START PROVIDED DATA

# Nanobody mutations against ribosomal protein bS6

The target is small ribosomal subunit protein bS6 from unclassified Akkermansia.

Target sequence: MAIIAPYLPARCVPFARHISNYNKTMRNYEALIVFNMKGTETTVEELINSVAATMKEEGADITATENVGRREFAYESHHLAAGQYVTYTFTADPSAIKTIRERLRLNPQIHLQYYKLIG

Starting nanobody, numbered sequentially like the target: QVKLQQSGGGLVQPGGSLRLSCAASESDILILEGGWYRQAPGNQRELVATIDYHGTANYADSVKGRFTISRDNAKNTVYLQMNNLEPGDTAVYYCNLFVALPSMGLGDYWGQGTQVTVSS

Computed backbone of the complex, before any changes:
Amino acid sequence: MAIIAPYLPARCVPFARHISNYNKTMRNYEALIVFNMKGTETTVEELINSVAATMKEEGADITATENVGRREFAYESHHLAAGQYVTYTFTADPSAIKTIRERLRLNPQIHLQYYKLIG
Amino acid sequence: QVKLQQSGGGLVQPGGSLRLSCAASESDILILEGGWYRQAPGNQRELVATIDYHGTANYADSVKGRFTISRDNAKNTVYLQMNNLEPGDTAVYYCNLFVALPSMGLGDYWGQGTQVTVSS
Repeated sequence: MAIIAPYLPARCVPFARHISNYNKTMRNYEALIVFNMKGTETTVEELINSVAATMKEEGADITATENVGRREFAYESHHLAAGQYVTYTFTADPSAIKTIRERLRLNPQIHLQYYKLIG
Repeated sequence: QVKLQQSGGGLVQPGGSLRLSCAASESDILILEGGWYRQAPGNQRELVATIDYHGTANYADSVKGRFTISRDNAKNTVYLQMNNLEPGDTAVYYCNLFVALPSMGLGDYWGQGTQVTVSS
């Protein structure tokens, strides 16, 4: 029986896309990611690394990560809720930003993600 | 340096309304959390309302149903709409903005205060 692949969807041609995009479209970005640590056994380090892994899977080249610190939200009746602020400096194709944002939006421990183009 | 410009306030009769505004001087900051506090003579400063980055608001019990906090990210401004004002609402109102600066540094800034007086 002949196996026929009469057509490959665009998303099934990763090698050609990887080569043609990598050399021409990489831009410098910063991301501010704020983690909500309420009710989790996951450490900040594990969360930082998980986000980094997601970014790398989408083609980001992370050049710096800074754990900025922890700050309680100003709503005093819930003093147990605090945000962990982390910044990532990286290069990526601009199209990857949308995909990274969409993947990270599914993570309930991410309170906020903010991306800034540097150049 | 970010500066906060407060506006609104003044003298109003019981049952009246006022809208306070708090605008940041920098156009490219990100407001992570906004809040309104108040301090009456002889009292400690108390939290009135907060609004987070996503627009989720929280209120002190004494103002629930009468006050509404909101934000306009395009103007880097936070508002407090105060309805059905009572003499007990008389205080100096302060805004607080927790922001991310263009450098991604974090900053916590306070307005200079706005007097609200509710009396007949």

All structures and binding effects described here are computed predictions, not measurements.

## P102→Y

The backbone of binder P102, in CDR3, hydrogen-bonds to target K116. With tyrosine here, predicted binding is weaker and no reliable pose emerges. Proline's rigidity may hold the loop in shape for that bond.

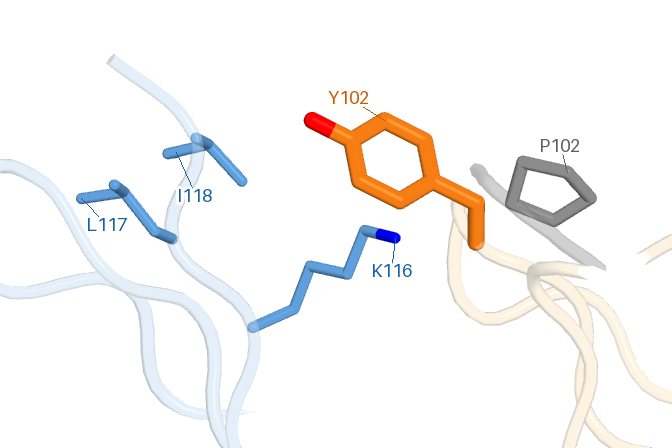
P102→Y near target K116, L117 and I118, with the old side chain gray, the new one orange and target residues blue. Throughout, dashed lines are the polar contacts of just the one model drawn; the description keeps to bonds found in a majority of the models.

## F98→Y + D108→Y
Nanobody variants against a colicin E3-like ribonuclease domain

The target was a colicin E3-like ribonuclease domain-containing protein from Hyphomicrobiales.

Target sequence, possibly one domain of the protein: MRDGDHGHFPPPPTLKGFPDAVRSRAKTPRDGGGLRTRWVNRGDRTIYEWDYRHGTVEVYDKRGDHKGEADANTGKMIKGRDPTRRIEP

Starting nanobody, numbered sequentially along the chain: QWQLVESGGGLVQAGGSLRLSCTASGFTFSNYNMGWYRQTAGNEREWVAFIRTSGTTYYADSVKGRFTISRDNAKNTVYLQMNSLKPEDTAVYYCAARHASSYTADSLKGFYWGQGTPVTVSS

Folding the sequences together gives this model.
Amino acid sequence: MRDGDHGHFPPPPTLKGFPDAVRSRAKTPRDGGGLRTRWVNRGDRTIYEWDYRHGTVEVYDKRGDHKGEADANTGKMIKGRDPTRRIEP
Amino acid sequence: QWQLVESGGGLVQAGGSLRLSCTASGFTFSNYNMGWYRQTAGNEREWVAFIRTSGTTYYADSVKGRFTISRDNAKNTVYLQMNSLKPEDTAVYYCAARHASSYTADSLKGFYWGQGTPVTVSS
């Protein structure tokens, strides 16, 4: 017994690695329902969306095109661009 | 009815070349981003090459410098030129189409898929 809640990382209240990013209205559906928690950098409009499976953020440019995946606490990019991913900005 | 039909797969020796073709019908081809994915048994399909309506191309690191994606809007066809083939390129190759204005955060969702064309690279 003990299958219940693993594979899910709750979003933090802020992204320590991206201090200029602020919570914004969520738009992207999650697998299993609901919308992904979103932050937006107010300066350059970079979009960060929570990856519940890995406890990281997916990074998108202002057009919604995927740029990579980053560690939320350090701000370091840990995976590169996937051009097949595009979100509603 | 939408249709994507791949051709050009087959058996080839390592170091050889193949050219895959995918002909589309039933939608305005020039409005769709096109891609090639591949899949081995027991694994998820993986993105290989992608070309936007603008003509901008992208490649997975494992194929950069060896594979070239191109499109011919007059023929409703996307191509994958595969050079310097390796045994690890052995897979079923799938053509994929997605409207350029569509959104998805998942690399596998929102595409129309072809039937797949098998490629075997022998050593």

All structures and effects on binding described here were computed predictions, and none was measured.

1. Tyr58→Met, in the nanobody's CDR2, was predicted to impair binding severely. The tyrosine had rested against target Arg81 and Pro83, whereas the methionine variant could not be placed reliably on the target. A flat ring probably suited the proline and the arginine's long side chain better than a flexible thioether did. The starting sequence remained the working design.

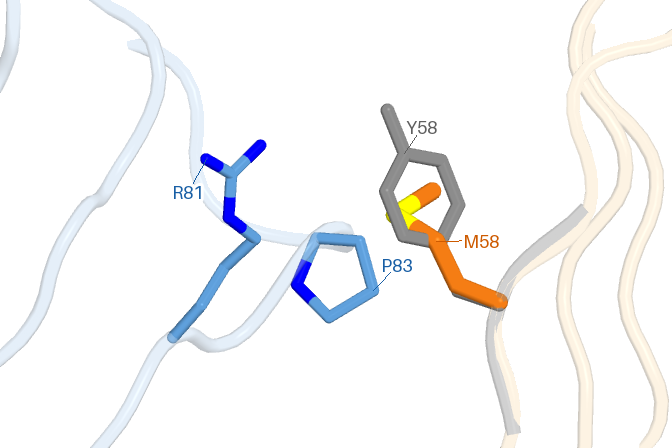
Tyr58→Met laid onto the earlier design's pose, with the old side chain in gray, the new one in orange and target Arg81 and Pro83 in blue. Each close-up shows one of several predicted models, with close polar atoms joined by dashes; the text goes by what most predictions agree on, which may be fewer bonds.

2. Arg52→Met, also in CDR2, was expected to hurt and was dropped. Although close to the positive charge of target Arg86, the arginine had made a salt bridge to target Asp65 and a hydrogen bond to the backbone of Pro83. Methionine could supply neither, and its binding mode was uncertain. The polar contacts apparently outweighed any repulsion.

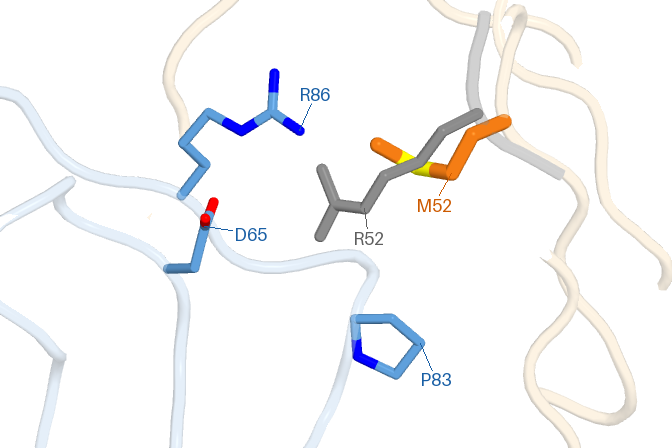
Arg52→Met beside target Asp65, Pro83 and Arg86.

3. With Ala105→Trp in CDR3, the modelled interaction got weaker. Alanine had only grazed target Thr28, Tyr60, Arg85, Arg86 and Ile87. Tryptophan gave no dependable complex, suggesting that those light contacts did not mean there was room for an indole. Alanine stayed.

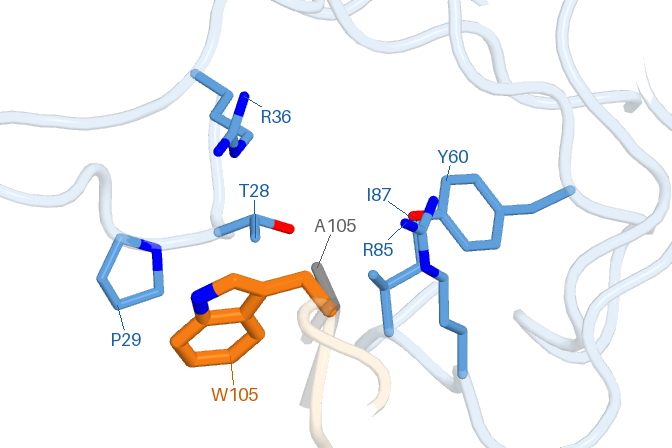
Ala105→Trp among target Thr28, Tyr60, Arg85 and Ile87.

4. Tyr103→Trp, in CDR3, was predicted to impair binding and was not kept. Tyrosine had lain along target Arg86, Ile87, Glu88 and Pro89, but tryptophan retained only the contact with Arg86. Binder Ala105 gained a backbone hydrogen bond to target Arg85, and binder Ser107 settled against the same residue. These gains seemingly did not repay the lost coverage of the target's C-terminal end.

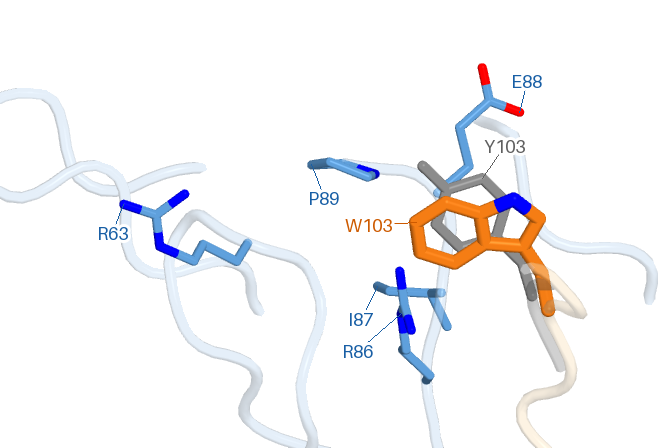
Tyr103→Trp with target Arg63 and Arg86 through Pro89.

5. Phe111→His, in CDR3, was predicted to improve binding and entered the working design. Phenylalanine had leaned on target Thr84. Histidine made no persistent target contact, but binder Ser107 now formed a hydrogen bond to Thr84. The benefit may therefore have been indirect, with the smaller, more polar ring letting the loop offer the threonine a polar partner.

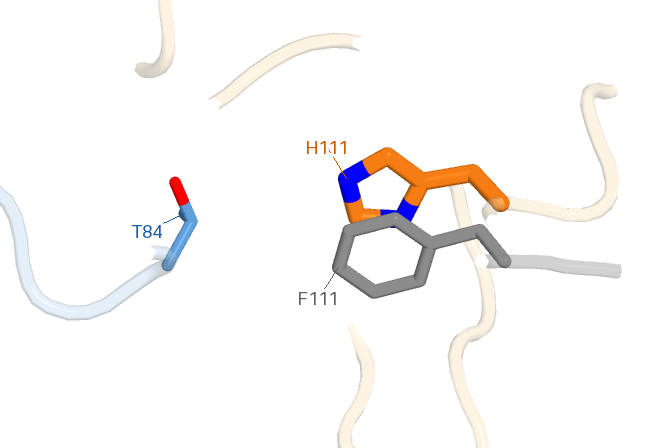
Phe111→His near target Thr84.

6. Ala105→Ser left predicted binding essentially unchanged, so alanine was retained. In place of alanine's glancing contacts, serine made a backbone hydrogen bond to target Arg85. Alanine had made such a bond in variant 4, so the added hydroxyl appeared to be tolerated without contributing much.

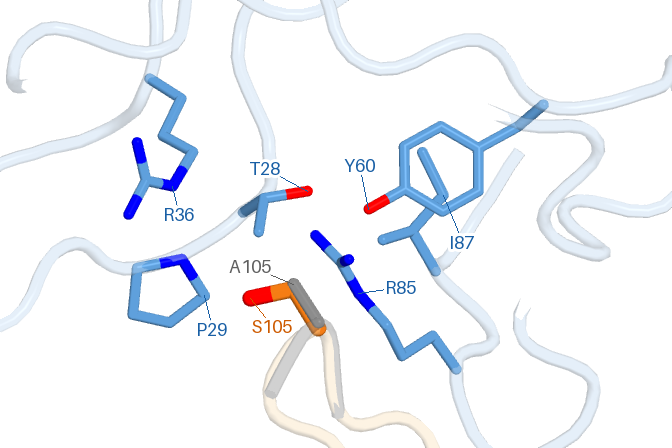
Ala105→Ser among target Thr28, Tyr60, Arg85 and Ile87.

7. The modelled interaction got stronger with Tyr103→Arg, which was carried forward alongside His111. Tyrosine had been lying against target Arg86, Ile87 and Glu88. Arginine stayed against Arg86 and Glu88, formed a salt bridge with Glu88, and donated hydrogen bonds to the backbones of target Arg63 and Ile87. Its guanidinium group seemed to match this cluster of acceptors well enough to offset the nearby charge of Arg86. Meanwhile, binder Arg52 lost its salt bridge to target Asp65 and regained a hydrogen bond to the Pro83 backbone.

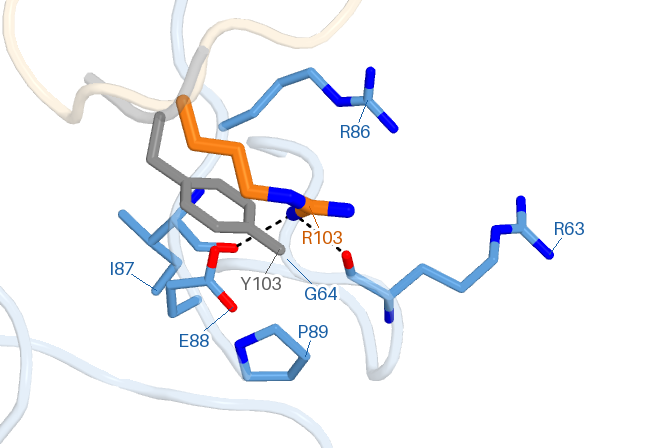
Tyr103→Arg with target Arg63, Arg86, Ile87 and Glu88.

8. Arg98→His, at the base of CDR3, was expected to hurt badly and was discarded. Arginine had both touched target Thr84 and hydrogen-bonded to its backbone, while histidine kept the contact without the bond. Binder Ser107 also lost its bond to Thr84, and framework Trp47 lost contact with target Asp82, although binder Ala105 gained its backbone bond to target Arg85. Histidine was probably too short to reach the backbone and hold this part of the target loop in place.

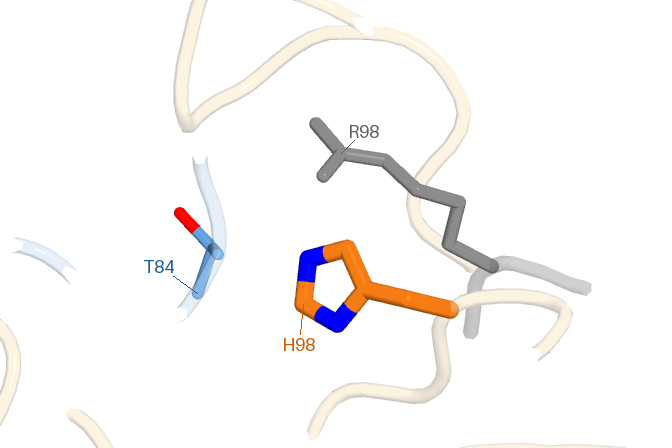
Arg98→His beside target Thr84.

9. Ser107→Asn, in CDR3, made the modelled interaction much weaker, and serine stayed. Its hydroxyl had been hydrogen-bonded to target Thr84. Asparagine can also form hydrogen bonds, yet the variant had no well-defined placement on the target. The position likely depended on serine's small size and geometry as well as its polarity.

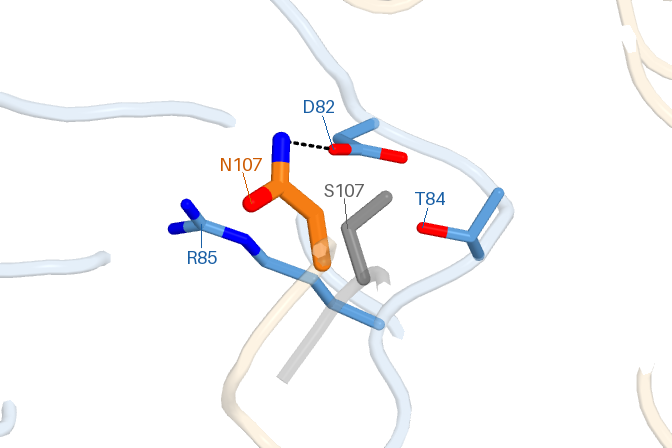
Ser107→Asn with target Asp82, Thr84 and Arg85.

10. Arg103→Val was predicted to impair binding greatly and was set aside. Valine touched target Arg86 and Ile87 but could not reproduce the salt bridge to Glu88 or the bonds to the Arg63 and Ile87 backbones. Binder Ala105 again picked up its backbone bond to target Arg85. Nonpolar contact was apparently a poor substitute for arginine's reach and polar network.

END PROVIDED DATA

_WHAT IS REQUIRED_.
Using the data above, give again exactly the lines starting at the one holding "4. Tyr103→Trp, in" and ending at the one holding "Phe111→His near target Thr84.", inclusive, and nothing more. Omit the pictures.

_RESPONSE FOR THIS EXERCISE_.
4. Tyr103→Trp, in CDR3, was predicted to impair binding and was not kept. Tyrosine had lain along target Arg86, Ile87, Glu88 and Pro89, but tryptophan retained only the contact with Arg86. Binder Ala105 gained a backbone hydrogen bond to target Arg85, and binder Ser107 settled against the same residue. These gains seemingly did not repay the lost coverage of the target's C-terminal end.

Tyr103→Trp with target Arg63 and Arg86 through Pro89.

5. Phe111→His, in CDR3, was predicted to improve binding and entered the working design. Phenylalanine had leaned on target Thr84. Histidine made no persistent target contact, but binder Ser107 now formed a hydrogen bond to Thr84. The benefit may therefore have been indirect, with the smaller, more polar ring letting the loop offer the threonine a polar partner.

Phe111→His near target Thr84.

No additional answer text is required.